La casa estaba oscura, nadie parecía ocuparla. Llamé a la puerta, volví a llamar, se prendió la luz de una de las habitaciones, creí ver una sombra, tal vez la tuya… pero luego otra, habían dos personas, estaba casi seguro de eso, la idea de verte acompañada me heló la piel. Cuando estaba a punto de echarme a la retirada se abrió la puerta… volteé lentamente… Eras tú.
Bajo las sombras no pude ver bien si tenías lágrimas en los ojos o si estabas sudando. No quise decir nada, podía estar equivocado.
–Pasa–me dijiste con voz entristecida.
–Pensaba que te iba a encontrar en el parque.
–Por favor, no hables y sígueme.
Fuimos hasta la sala, nos sentamos en silencio. Me miró como si fuera un niño pordiosero o una paloma con la patita rota, parecía que le daba lástima. Quise que ella se expresara primero, yo aún estaba confundido.
–Lo siento, pero ocurrió algo–me dijo agachando la cabeza.
–Qué…
–Es tan difícil… tienes que entenderme, en verdad es tan difícil. Mira… mejor te lo digo arriba.
Subimos al segundo piso.

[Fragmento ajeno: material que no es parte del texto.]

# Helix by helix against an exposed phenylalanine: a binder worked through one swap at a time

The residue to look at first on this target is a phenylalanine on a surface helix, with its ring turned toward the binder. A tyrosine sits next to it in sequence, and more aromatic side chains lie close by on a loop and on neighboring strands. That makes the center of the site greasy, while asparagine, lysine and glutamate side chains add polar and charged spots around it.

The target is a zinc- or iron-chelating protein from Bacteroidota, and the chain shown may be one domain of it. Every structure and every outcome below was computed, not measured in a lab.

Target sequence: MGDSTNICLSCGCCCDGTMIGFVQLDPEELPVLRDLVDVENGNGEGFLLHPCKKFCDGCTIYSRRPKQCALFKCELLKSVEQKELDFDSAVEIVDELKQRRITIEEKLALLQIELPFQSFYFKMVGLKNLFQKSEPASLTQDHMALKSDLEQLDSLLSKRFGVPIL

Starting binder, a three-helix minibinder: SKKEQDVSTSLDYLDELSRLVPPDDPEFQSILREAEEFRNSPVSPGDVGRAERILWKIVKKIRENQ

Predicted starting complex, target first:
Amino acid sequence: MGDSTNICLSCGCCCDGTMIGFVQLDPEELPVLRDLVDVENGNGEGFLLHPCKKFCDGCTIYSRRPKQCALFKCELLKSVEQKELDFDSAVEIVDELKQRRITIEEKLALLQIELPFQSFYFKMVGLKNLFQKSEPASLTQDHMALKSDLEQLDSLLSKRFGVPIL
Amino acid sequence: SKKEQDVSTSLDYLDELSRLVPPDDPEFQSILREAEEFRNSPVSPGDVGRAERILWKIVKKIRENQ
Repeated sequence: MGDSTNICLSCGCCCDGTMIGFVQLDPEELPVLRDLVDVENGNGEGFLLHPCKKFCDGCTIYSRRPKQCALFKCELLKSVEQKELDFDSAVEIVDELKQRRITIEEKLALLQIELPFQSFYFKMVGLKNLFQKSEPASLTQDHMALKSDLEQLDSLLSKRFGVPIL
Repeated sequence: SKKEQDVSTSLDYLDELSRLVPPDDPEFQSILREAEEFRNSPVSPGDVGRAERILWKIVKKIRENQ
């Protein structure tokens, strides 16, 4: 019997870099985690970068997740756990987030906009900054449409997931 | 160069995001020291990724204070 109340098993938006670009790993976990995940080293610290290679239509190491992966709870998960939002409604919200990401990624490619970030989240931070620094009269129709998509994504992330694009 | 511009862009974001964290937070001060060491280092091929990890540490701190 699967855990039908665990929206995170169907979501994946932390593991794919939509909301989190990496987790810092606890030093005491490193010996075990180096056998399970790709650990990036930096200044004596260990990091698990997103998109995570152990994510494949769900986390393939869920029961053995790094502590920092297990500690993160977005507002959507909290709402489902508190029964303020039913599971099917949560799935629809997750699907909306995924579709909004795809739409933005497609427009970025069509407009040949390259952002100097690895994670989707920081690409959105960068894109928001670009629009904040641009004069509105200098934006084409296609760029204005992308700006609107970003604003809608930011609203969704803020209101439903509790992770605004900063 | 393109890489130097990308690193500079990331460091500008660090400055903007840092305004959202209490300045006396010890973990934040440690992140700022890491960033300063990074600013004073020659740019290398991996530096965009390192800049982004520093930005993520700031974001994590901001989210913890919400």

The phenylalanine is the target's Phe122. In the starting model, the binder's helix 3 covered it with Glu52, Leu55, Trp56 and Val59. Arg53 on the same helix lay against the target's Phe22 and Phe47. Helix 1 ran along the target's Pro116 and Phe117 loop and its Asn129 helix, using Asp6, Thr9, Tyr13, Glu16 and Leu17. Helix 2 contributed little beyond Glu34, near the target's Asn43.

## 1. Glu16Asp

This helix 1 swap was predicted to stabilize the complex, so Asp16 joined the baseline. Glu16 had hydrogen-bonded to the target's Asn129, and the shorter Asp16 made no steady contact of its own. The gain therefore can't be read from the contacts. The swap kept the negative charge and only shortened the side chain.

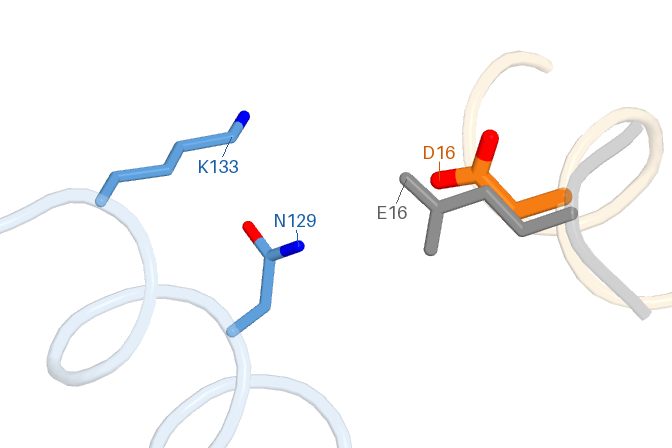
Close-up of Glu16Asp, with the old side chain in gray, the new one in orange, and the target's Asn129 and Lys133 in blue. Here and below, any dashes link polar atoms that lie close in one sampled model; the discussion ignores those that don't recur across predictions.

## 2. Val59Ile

Entramos en su habitación, la luz encendida y mi corazón bombeando desesperadamente.
–Fue aquí en dónde ocurrió–masculló y luego empezó a llorar.
–No sé de qué hablas, por favor, tranquilízate que me preocupas más.
–Fue aquí en dónde lo nuestro llegó a su fin antes de haber empezado. Aquí renuncié a ti.
“Lo nuestro”, ¿por qué decía eso? ¿A caso ella ya lo sabía? ¡Pero cómo!
–Sí, lo sé. No es necesario que sigas ocultándolo, tantos años me mostraron que esto era más que una amistad.
–Shantall… yo sólo quiero que…
–No, no digas nada. Antes quiero que sepas que yo… también te amo.
–No lo puedo creer, entonces tú y yo…–Me acerqué un poco más a ella, los labios me temblaban.
–No, lo nuestro es imposible.
En ese momento salió del baño de la habitación un hombre en short y sandalias. Di un pequeño respingo y me moví de mi sitio, alarmado. Shantall se acercó a él y le tomó de las manos.
–Te llamo mañana–le dijo.
–Decide esta noche–le respondió el hombre y se fue.
Me quedé estupefacto, pues los dos actuaron como si yo no existiera. Después de unos minutos Shantall volvió a hablar.
–Él es Luis y vino a pedirme que no aborte, quiere tener a su hijo.
***
De ahí no recuerdo más. Sólo se viene a mi mente mi llegada a casa, mis padres gritándome, mi madre llorando, yo también por la decepción de un amor perdido. Me sentía mareado, mis ojos se perdían en el espacio, mi conciencia repetía una sola idea: “Ya no la tengo”.
Ahora que escribo estas líneas en la soledad de mis memorias, entiendo que darme fin es seguirle la ilación al destino. Ella me dejó una carta que aún guardo con remordimiento, rencor y nostalgia, es a esa carta a la que me confieso fielmente, obligándome a repetir la historia, le digo cuánto pude amarla en secreto.
Esa noche Shantall eligió, y sé que se fue con mi aroma en sus entrañas, tal vez con el aroma del otro también. A la mañana siguiente una franja amarilla rodeaba su casa. Se había suicidado.